Frederick Vail Waugh (1898–1974) was an American agricultural economist known for his work relating supply, demand, quality, and marketing in the prices of agricultural products, for his understanding of who benefits from volatility in agricultural pricing, and for his advocacy of food stamp and food distribution policies for the poor. He worked for the United States Department of Agriculture from the 1920s to the 1970s.

==Early life and education==
Waugh the son of Mary and Frank Albert Waugh. The latter was a professor of horticulture and landscape architecture at the Massachusetts Agricultural College (now the University of Massachusetts Amherst) and the namesake of the Frank A. Waugh Arboretum at the university. Waugh's siblings included Albert Waugh, a provost at the University of Connecticut (1950–1965); Dorothy Waugh, an artist, illustrator, and landscape architect; and sculptor Sidney Waugh. He enlisted in the United States Army Ambulance Service for World War I, and was awarded the Croix de Guerre for his service. After the war, he graduated from the Massachusetts Agricultural College in 1922. He earned a master's degree in 1924 from Rutgers University, became an instructor at the University of Connecticut in 1925, and completed a Ph.D. in 1929 at Columbia University.

==Recognition==
Waugh is one of the namesakes of the Frisch–Waugh–Lovell theorem in econometrics.

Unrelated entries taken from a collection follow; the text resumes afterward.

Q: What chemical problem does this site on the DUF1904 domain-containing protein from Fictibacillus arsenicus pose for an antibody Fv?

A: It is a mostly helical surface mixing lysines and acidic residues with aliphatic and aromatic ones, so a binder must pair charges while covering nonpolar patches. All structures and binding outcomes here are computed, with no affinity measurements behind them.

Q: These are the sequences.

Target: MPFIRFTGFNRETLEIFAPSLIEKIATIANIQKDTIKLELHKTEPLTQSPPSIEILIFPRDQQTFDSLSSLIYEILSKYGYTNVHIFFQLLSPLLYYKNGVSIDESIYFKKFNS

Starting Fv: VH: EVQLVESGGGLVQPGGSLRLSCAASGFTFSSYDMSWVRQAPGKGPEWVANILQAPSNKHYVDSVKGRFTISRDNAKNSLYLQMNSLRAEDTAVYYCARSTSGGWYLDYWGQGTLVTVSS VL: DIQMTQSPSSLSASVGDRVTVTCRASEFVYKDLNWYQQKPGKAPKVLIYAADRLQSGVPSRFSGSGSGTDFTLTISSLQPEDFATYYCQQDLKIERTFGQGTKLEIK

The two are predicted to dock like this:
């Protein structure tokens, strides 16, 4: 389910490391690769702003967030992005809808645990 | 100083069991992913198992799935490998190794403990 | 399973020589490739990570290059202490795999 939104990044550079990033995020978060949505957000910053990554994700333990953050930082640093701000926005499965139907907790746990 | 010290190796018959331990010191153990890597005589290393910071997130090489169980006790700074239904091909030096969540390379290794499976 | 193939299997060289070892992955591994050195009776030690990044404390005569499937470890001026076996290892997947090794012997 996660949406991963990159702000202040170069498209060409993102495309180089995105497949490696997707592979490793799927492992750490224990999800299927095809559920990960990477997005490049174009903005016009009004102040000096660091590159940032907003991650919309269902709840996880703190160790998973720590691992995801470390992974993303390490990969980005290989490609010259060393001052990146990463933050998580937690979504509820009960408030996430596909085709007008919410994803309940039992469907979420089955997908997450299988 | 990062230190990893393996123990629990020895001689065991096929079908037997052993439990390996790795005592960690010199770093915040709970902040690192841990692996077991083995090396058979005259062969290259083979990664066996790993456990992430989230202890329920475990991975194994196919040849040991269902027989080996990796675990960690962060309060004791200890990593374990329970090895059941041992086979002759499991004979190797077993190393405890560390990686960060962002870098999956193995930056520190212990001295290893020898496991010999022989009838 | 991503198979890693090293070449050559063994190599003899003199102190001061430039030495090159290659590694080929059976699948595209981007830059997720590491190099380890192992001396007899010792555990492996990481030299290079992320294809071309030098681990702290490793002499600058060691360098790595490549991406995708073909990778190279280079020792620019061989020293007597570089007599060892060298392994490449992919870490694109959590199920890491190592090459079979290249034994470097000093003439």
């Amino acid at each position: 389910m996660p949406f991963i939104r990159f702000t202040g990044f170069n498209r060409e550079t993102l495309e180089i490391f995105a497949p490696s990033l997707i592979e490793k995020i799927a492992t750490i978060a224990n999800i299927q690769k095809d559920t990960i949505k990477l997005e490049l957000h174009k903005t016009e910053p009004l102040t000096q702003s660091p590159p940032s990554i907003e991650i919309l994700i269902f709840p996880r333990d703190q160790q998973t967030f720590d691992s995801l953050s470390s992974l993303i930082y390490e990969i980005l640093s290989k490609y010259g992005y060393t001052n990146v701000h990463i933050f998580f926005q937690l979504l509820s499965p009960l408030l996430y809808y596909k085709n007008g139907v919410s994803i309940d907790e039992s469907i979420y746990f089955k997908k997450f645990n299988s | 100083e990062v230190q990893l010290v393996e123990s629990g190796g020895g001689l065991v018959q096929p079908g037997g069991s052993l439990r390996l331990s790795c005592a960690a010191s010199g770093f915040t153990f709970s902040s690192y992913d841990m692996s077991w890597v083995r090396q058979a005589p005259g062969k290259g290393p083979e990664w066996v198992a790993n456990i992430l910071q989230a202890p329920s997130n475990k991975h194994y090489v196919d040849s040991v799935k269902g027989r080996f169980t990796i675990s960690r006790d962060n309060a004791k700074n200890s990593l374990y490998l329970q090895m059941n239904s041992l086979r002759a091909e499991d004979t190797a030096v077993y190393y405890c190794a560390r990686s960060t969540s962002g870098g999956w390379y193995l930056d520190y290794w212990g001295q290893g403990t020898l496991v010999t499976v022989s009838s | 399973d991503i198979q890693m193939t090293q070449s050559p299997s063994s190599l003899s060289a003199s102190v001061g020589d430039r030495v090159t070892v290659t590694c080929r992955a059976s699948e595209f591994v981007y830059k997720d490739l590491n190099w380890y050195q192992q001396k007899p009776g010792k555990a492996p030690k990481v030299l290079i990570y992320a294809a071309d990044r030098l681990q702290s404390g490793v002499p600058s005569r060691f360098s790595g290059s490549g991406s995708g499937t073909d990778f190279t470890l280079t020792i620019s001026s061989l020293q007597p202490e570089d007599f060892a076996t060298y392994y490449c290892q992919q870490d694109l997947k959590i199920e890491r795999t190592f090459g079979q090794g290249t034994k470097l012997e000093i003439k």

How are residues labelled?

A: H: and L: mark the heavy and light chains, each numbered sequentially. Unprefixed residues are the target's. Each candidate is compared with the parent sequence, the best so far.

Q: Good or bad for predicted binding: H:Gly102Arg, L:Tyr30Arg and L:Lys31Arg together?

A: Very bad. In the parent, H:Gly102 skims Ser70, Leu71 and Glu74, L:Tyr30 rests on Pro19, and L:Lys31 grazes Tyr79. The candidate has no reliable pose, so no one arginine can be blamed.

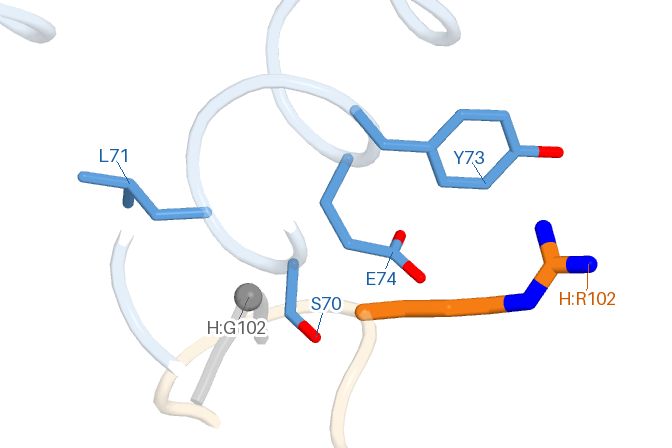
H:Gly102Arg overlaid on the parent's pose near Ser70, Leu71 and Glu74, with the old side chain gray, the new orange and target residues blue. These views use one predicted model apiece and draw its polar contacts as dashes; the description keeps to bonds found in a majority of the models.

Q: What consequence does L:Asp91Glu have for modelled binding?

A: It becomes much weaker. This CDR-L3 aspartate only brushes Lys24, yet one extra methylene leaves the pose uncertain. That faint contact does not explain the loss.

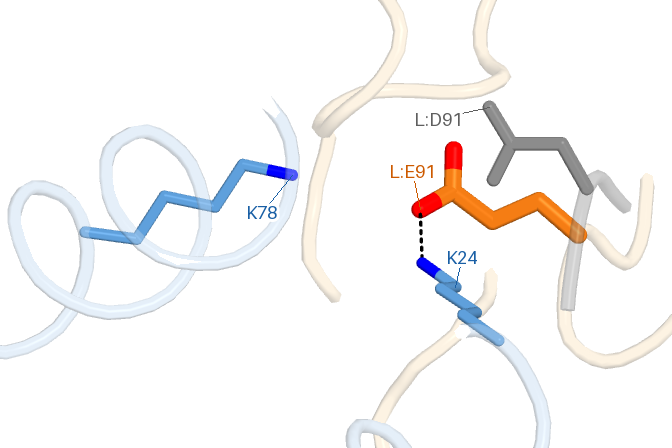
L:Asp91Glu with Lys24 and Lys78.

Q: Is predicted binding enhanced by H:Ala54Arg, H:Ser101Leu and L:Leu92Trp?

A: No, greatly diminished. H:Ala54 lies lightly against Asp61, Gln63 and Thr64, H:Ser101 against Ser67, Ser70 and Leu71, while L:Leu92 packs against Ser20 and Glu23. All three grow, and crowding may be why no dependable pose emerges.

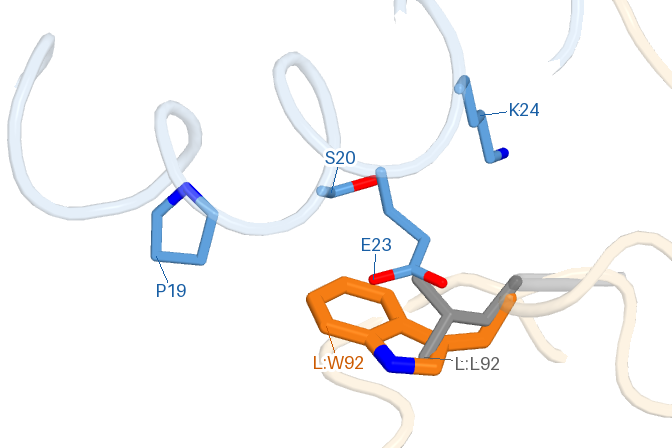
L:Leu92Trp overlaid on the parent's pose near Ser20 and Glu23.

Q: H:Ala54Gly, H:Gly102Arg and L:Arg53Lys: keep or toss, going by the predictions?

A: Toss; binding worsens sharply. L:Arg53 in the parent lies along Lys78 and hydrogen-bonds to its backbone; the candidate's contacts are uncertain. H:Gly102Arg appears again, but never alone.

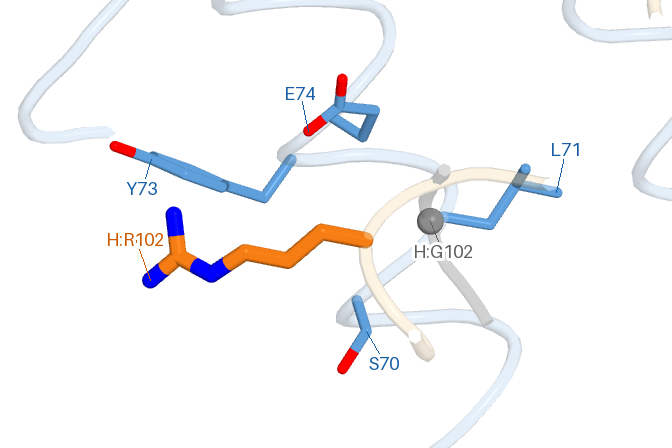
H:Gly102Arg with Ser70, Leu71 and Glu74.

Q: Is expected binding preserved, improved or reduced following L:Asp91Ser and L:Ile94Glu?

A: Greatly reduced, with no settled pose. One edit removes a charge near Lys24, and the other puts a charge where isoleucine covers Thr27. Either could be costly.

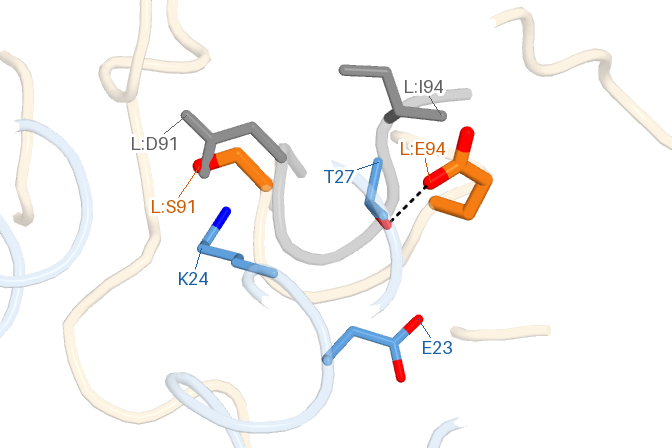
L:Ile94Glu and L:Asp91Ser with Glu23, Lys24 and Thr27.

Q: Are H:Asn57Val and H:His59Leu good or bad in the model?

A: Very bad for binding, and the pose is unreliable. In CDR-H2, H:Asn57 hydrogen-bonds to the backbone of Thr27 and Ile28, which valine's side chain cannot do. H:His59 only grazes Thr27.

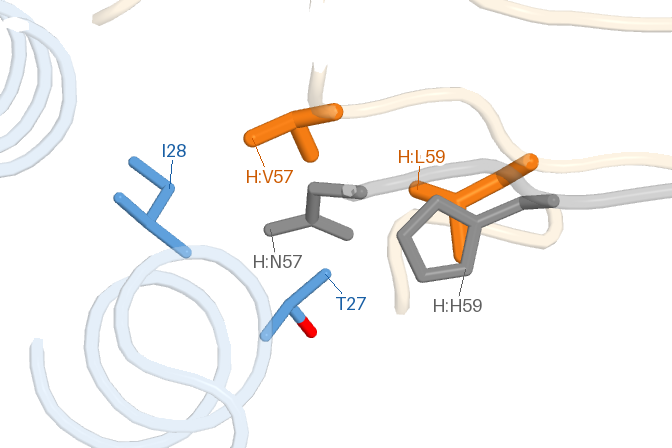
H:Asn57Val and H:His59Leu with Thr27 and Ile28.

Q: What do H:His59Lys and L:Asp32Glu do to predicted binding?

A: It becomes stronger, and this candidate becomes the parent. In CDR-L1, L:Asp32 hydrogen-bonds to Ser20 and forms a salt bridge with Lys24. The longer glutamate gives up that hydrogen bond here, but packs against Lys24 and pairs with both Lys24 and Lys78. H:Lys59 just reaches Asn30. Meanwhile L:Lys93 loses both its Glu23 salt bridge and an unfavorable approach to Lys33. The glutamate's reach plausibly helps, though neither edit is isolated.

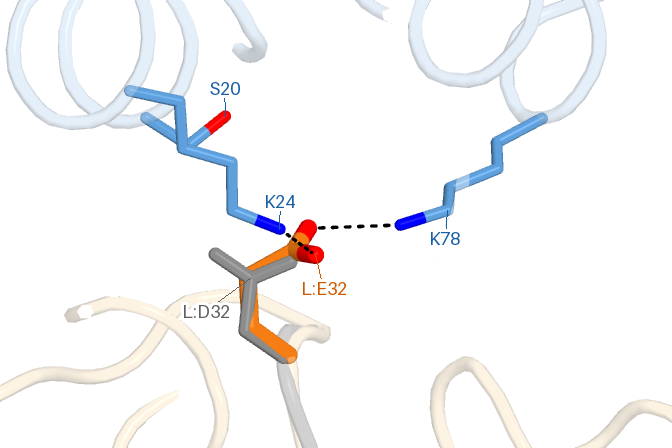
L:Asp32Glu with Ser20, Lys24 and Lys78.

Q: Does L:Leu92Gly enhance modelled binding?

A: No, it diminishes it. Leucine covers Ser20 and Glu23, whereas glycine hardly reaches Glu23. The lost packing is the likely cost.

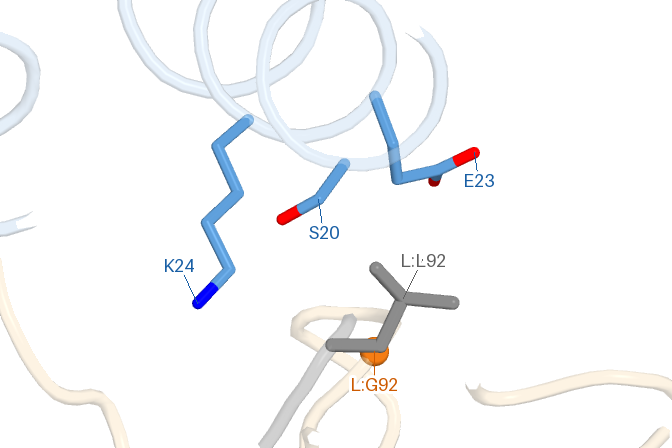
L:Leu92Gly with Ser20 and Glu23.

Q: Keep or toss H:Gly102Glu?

He became a Fellow of the American Statistical Association in 1945, and a Fellow of the Econometric Society in 1947.
In 1957, the Agricultural & Applied Economics Association named him as a fellow. In 1968, he and his daughter, mathematician Margaret Maxfield, won the Lester R. Ford Award of the Mathematical Association of America for a paper on the rational approximation of square roots.

A collection of Waugh's selected works was published by the University of Minnesota Press in 1984. His memorabilia from the Army Ambulance Service is collected in the University of Massachusetts Amherst library.